El compromiso de la opinión
Hoy en día es muy difícil tomar partido por algo o alguien sin que evites que te impongan una etiqueta que a veces es tan degradante y tan terrible como la estrella que impusieron a los judíos los nazis alemanes , convirtiendo un símbolo del judaísmo en una señal de discriminación tétrica y brutal de todo un pueblo. Es así por la brutal desinformación, cuando no bulos de uno u otro signo político, a la que estamos sometidos. En otros tiempos tanto las personas públicas como los medios de información y divulgación de noticias y opiniones estaban identificados con cierta concreción en la forma y en el fondo. Se comprometían profesionalmente con una determinada línea editorial clara que, desde el respeto a un determinado marco moral, religioso o legal, se basaba en una u otra ideología política o en algún interés explícito o implícito, pero que no se ocultaban ni imponían su manera de ver al mundo a los demás. La información se convertía en comunicación real.
Hoy tanto la ideología de base como las opiniones expresadas son líquidas y cambiantes en función de intereses puramente económicos y de poder político ocultos en una red selvática de mensajes perfectamente definidos desde unos métodos científicos de manipulación individual y social. Cualquier fin justifica los medios usados incluidos los mensajes subliminales, o la publicidad engañosa, o la mentira calculada, o la deformación de la verdad o el desprestigio sin pruebas que llega a la cancelación de según qué persona concreta esté implicada y que se interponga en el objetivo marcado por la política o el dinero. Si es necesario se generan noticias falsas que desvíen el foco de la atención del público para mientras esperar el lavado del olvido en la lavadora del tiempo.

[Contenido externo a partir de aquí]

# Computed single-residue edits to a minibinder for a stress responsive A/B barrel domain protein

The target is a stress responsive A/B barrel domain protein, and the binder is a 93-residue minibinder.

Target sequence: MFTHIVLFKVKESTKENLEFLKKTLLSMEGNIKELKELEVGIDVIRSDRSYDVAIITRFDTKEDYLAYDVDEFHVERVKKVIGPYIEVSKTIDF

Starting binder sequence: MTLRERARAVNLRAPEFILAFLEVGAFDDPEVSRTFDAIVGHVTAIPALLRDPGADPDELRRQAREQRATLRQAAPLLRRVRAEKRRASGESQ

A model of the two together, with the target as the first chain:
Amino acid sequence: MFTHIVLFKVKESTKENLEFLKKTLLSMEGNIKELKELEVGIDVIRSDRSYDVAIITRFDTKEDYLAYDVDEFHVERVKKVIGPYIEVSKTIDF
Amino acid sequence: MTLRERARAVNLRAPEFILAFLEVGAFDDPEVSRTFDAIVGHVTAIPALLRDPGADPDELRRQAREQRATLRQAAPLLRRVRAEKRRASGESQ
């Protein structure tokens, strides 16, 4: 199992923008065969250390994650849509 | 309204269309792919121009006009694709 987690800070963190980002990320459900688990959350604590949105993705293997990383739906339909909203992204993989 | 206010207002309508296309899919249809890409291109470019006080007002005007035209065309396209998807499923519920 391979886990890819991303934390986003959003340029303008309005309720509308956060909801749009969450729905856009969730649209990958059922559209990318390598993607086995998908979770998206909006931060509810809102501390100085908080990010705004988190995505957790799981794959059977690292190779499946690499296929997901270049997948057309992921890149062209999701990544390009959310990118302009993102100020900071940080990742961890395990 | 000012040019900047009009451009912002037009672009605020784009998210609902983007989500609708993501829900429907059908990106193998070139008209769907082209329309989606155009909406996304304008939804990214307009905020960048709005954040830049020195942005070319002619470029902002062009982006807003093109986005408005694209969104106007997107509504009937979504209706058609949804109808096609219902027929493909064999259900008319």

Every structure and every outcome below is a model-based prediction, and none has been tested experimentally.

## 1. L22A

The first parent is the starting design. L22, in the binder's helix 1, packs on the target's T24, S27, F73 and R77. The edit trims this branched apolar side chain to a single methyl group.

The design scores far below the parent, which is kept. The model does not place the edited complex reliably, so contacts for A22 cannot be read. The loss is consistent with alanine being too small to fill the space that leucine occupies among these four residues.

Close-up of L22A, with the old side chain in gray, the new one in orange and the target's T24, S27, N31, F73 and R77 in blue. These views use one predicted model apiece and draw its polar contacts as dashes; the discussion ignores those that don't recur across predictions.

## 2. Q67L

Antes la cultura individual o colectiva que se conseguía en el sistema básico de educación, o en la universidad, o leyendo revistas, artículos científicos o divulgativos, o libros, o aprendiendo idiomas o leyendo periódicos o viendo cine, o asistiendo a conferencias o viendo museos o viajando…. te servían para tener criterio propio y así tener un escudo protector de tu propia opinión formada en base a tus principios e intereses propios que te llevaban a la crítica,
el contraste, el consenso y/o el diálogo de la información recibida
para evitar que te manipularan y se produjese una verdadera Comunicación creadora de opinión pública que fomentase conductas, valores y pautas en las relaciones sociales. Toda esa desinformación es fomentadora de odio y el odio lleva a la polarización social disfrazada de adanismo, irracionalismo,
racismo, supremacismo, terrorismo, belicismo…Desconecta al individuo de su compromiso social y le hace renunciar a su derecho a opinar y a la participación política real. Creemos ingenuamente que por tener acceso fácil a internet y redes sociales tenemos al mundo en nuestras manos y así podremos sentirnos participantes en las decisiones de los poderosos que nos afecten… nada más lejos de la realidad.